The two were accused of belonging to the extremist Islamic State group and of planning to carry out bomb attacks in 2016 on the Russian, Iranian and Israeli embassies in Amman.
They were arrested in March 2016.
A suicide bombing in June of that year claimed by IS near a border post with war-torn Syria killed seven Jordanian soldiers.
In recent years, Jordan has upgraded its fight against militants and criminals, in large part with US backing, setting up a national emergency call centre, a network of street surveillance cameras and databases for DNA, ballistics and fingerprints.

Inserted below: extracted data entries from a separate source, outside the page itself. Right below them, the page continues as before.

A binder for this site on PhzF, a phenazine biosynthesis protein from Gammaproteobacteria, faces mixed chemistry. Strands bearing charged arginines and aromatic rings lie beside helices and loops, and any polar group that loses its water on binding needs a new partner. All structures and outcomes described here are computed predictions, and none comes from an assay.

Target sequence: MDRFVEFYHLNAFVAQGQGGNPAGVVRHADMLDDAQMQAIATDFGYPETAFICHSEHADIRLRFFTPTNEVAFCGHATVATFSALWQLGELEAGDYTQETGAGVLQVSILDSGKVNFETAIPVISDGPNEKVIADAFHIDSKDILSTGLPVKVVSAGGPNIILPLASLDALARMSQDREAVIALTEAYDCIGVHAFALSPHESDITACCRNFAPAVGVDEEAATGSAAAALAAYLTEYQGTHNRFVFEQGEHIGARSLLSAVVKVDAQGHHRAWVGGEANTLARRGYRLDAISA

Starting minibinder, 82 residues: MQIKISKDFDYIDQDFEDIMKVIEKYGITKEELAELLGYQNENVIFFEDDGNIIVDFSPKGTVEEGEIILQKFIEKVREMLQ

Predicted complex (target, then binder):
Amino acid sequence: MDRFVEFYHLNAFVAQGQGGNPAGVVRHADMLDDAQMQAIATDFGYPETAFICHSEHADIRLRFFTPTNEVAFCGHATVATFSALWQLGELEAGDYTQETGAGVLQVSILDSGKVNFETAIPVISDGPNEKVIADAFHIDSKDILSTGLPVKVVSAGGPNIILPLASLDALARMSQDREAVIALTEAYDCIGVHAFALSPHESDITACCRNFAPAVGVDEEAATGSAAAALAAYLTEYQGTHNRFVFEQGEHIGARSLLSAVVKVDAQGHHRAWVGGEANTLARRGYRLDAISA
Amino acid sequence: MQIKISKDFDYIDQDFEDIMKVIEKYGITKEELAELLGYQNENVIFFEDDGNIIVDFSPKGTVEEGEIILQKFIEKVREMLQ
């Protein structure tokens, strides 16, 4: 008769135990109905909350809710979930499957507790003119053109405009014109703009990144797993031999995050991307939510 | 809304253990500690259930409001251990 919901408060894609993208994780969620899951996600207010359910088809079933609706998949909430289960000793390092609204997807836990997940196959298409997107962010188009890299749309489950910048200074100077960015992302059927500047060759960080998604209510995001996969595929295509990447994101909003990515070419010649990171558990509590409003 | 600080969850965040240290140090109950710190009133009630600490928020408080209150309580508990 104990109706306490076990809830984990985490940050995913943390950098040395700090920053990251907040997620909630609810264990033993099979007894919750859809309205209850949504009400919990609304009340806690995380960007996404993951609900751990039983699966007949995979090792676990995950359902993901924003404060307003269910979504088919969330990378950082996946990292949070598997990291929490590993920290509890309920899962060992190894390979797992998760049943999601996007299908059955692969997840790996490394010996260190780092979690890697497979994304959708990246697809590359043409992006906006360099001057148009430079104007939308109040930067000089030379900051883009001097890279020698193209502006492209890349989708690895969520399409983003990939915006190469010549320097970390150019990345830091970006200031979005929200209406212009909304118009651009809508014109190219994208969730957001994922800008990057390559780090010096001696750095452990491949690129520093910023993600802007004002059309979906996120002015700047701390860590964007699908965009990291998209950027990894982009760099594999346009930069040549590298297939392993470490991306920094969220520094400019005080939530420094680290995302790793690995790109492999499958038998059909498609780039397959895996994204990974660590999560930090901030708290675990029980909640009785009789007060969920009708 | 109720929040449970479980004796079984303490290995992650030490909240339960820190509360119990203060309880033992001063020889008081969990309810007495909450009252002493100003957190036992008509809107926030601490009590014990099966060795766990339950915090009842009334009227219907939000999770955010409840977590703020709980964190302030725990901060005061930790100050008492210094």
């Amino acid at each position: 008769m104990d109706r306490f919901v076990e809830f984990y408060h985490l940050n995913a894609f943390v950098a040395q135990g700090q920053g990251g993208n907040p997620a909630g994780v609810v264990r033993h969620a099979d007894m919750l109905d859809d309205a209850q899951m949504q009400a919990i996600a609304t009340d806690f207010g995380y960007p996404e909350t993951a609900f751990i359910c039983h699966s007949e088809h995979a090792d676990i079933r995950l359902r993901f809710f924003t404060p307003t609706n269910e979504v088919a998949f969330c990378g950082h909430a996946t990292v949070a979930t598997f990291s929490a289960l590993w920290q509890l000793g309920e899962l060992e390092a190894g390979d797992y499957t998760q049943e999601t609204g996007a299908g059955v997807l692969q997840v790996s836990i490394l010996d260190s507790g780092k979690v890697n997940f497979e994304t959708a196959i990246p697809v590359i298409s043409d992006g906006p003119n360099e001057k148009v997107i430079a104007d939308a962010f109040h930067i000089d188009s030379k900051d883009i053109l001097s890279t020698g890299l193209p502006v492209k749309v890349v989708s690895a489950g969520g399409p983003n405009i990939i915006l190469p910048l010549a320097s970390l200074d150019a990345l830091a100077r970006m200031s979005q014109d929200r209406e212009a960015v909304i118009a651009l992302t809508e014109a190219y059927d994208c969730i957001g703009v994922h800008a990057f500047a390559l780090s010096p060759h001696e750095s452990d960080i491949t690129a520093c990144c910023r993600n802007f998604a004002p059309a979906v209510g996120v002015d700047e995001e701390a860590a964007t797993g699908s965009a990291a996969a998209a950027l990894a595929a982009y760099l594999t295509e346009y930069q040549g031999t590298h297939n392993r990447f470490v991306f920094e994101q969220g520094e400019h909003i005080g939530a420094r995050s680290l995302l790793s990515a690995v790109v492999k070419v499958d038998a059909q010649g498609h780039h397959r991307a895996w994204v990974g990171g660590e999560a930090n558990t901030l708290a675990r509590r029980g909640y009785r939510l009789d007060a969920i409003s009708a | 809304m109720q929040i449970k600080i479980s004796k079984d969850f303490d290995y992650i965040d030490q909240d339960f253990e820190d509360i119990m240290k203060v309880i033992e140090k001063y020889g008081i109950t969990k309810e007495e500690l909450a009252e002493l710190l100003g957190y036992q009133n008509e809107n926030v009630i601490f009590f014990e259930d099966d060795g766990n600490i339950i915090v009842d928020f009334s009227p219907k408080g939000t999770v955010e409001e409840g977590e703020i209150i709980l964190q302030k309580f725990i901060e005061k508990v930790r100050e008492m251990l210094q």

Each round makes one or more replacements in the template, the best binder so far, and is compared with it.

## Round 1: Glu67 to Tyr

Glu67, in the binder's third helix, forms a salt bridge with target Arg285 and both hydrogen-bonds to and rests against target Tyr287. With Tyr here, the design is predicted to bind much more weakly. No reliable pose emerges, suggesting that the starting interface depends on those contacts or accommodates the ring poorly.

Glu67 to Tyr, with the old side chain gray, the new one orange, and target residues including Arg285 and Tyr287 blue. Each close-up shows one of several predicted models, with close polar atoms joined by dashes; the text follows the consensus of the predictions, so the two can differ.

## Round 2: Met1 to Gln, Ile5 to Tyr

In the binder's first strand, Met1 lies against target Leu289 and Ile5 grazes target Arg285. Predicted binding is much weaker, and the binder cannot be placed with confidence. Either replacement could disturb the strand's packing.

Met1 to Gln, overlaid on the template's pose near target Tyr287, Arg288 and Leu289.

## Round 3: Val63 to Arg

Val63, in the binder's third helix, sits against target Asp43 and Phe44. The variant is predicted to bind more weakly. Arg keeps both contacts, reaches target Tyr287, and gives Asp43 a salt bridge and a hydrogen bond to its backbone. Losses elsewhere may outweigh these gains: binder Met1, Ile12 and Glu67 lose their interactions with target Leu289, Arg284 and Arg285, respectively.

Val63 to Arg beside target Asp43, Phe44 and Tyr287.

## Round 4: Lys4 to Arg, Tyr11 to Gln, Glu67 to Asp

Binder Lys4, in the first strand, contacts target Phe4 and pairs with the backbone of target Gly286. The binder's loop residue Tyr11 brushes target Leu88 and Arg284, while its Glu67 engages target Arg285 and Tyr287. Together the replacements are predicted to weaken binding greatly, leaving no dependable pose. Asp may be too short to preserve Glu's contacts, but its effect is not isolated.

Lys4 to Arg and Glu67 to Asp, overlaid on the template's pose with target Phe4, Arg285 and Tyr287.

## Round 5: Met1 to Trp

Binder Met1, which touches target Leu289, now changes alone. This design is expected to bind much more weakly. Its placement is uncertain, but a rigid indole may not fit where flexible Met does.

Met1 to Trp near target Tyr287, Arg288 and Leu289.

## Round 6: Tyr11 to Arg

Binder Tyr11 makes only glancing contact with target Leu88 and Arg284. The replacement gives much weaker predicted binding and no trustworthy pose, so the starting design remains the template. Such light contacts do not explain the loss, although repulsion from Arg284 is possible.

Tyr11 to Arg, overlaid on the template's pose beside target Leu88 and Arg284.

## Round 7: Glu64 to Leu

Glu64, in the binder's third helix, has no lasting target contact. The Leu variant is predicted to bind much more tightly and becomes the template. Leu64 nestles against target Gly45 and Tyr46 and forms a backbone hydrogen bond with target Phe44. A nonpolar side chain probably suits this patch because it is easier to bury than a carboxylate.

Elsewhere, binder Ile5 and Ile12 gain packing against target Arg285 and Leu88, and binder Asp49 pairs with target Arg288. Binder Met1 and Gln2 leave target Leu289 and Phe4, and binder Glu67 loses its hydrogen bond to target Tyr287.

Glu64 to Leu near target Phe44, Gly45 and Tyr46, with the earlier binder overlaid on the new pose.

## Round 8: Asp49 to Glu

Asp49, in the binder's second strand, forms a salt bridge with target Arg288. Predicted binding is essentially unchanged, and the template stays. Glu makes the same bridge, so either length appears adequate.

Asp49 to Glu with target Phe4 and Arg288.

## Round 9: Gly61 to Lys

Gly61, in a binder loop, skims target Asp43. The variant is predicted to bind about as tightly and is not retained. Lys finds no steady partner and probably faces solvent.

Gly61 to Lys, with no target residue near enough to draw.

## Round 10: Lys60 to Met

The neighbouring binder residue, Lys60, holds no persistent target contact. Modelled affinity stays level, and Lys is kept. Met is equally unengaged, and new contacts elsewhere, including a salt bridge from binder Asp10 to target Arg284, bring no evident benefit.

The US State Department's expanding Anti-Terrorism Assistance (ATA) programme has allocated $300 million to train and equip security forces in partner nations - so far 21 out of a pool of 56, with the aim to improve the safety of US diplomats and citizens abroad and to support US allies.
Jordan's importance to Washington was apparent last month when the kingdom was promised $1.275 billion a year in US economic and military aid through 2022, an increase of 27 percent.
Jordan faces domestic and external threats from extremists, even though once powerful IS militants have largely been defeated in neighbouring Syria and Iraq.